I was fortunate to attend the annual meeting of the national YWCA organization in Washington, D.C., recently. This opportunity was life changing in many ways. I am sure I will struggle to convey in words the history, richness and sense of inspiration I felt there but will try.
Have you ever been affected by something you felt very personal about, such as cancer, suicide, discrimination, racial injustice? During the meeting, I witnessed courageous women who had felt the effects of such significant issues and found ways to turn their “something” into their “cause.” These women changed our world.
There is something powerful about hearing the stories in person. The speakers were phenomenal: U.S. Rep. Donna Edwards, D-Md., Commander Zoe Dunning (Retired) of the U.S. Navy, and Boston City Councilwoman Ayanna Pressley all spoke of barriers they faced and how they advocated for changes that affected so many people.
I was touched by Pressley’s personal life story as the first woman of color to be elected in her city. She overcame the odds not only in her life but also in getting elected.
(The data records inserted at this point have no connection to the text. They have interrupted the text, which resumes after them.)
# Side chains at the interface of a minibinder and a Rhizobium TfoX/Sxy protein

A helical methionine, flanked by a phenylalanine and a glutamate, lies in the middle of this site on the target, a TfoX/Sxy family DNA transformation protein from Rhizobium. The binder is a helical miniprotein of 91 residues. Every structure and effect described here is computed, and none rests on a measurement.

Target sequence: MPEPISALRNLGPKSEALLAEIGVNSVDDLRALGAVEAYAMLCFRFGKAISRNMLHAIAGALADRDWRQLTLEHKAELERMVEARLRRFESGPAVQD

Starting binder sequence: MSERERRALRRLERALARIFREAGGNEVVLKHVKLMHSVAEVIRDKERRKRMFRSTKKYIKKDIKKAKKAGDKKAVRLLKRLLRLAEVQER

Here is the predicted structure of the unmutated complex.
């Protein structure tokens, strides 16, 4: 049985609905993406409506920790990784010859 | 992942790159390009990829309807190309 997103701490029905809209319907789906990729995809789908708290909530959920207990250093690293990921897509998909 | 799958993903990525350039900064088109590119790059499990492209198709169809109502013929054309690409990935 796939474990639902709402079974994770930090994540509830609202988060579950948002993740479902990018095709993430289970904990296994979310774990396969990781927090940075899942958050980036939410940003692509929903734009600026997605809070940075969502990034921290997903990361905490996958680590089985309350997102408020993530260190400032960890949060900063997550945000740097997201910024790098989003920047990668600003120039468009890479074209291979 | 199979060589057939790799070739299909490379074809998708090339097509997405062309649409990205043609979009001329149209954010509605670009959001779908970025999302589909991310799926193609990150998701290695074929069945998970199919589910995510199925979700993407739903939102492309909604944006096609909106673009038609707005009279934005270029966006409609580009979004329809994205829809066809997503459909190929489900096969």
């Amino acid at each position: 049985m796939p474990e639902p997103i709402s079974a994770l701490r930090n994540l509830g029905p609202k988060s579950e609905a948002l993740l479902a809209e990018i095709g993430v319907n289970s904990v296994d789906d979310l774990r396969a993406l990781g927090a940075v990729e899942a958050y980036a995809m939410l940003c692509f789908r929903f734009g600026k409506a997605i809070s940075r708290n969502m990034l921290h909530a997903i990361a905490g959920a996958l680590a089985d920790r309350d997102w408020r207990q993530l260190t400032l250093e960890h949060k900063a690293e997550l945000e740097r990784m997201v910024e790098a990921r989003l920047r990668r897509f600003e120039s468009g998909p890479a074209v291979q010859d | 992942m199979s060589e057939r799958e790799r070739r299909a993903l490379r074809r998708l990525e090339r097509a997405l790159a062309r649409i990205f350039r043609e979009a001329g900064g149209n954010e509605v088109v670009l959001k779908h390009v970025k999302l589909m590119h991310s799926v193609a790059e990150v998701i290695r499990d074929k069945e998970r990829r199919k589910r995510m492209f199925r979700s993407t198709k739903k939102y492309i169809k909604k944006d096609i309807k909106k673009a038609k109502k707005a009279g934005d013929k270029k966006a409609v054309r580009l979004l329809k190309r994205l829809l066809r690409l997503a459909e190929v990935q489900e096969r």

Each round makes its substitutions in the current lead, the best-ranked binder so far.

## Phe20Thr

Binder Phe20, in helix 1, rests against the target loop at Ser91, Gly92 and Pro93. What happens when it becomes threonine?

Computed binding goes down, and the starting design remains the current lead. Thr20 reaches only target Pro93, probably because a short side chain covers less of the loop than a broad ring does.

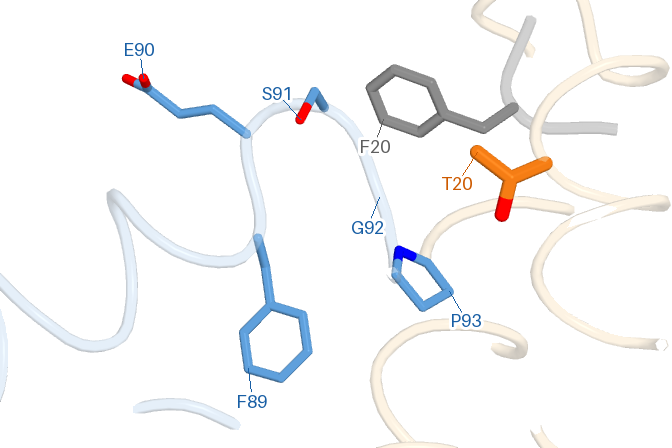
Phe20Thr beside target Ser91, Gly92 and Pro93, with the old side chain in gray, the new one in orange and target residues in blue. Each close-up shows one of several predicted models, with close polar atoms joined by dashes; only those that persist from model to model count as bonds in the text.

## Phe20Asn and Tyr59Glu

I was inspired by Dunning, who was the first openly gay individual who was allowed to remain on active duty. She retired after 22 years of service. She was instrumental in getting the “Don’t Ask, Don’t Tell” policy repealed in 2010.
I had goosebumps all week in D.C., whether I was touring the monuments, memorials, or museums of our great capital, listening to speakers who changed lives, or learned to write grants.
I also discovered how the voices of women are underrepresented in the media. The statistics were alarming; a small percent of written news comes from women. The workshop was packed with women who run YWCAs across the country and the common cry was loud and clear: How do we get heard locally?
I learned so much there, however, what stuck with me was gratitude that I live in a community that cares, stays informed and involved with the organizations that are changing lives here in our community.
I want to leave you with a thought. Thank yourselves for being members in a great community making a difference. Many of you have chosen your “something” and turned it into your “cause.”